Только потом, гораздо позже, я понял, как мало повлияли деньги на его решение. Но тогда я не переставая твердил ему о долларах. Возможно, надо было попытаться соблазнить его чем-то другим – вниманием со стороны девушек, славой или необычайно пьянящим ощущением, что ты можешь заставить людей или обожать тебя, или ненавидеть. Но пока я распинался, Лонгтин вдруг вмешался в разговор из-за барной стойки:

– Так ты вроде собирался в Тусон?

Именно эта брошенная барменом фраза неожиданно заинтересовала Аво.

– Вы уезжаете из Лос-Анджелеса? – спросил он.

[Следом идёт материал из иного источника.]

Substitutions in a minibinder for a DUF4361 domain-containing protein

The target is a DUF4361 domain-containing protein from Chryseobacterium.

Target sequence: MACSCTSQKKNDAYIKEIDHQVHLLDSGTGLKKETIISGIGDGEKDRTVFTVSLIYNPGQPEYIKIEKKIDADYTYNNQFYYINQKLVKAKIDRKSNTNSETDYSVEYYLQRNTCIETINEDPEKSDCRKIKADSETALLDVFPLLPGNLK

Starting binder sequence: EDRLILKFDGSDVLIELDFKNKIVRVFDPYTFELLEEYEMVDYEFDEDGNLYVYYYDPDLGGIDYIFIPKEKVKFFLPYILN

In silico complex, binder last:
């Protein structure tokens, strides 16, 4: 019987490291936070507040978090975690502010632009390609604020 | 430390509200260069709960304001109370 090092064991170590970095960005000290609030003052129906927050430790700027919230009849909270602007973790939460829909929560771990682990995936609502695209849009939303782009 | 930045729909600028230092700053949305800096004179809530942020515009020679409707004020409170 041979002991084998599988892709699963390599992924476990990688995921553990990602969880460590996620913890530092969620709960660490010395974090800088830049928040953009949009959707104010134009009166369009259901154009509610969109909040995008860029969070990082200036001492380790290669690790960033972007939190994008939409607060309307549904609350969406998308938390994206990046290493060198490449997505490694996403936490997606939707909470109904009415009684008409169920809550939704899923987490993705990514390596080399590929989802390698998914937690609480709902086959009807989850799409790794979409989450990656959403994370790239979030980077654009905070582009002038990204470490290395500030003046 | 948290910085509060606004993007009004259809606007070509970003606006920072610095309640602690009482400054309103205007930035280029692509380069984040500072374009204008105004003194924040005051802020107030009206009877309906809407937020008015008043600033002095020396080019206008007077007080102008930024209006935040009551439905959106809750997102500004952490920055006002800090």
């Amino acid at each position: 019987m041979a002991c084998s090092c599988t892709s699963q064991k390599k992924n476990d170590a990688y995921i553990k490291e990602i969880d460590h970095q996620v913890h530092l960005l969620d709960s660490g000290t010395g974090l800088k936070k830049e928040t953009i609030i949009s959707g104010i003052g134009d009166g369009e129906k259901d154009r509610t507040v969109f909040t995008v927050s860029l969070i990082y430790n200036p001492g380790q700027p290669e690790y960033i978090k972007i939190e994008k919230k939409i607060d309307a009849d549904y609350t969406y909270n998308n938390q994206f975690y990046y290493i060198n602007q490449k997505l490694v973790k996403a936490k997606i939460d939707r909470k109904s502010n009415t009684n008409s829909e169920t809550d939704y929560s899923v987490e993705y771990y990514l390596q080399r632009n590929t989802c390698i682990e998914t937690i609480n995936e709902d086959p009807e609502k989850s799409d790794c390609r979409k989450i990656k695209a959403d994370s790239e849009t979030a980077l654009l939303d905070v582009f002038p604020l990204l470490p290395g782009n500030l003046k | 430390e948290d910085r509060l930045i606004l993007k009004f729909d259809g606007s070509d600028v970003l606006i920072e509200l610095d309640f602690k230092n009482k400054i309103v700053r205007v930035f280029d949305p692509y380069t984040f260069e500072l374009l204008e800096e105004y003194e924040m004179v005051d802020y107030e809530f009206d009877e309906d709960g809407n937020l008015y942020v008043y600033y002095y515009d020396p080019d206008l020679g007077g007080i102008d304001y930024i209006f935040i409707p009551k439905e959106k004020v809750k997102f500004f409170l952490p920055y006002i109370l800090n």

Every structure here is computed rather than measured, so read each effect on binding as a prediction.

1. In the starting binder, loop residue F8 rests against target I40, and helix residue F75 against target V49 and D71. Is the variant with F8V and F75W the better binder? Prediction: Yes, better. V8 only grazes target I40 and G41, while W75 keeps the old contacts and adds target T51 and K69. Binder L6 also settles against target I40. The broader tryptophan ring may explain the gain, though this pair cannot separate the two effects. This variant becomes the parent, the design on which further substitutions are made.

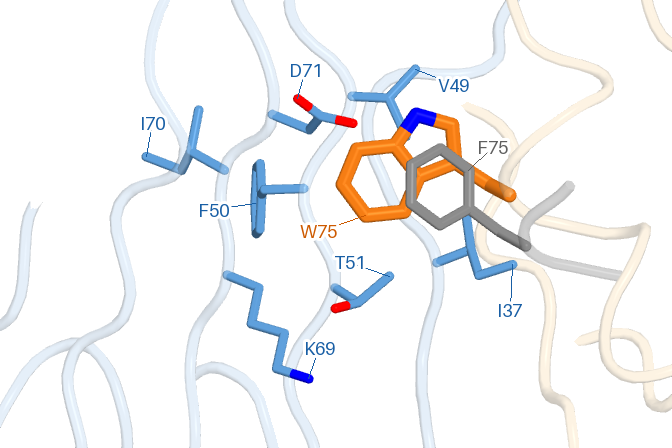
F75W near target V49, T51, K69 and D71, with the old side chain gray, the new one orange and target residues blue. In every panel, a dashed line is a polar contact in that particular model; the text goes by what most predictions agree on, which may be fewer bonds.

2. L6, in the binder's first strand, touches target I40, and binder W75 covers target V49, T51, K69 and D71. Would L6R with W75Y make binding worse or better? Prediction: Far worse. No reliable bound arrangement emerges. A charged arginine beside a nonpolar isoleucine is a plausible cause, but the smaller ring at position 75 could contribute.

В его глазах появился какой-то особенный блеск.

– Если ты примешь мое предложение, то многие годы тебе придется жить в номерах отелей и в машинах, – честно сказал я.

Когда Аво спросил, как скоро мы сможем отправиться в путь, я понял, что достиг своей цели.

– С самого утра, – сказал я, поигрывая ключами в кармане.

Аво сказал, что раньше полудня не сможет. Я немного поломался для вида, но согласился.

На следующий день он подошел к моей «Каталине» с той самой красной поясной сумкой-кошельком на талии. На его лбу красовалась свежая ссадина.

– Что, прощальный подарок от Лонгтина? – поинтересовался я.

Впрочем, винить Лонгтина было бы несправедливо – он буквально за мгновение потерял хорошего работника. Но я был рад тому, что сделал. Во всяком случае, какое-то время я испытывал удовлетворение.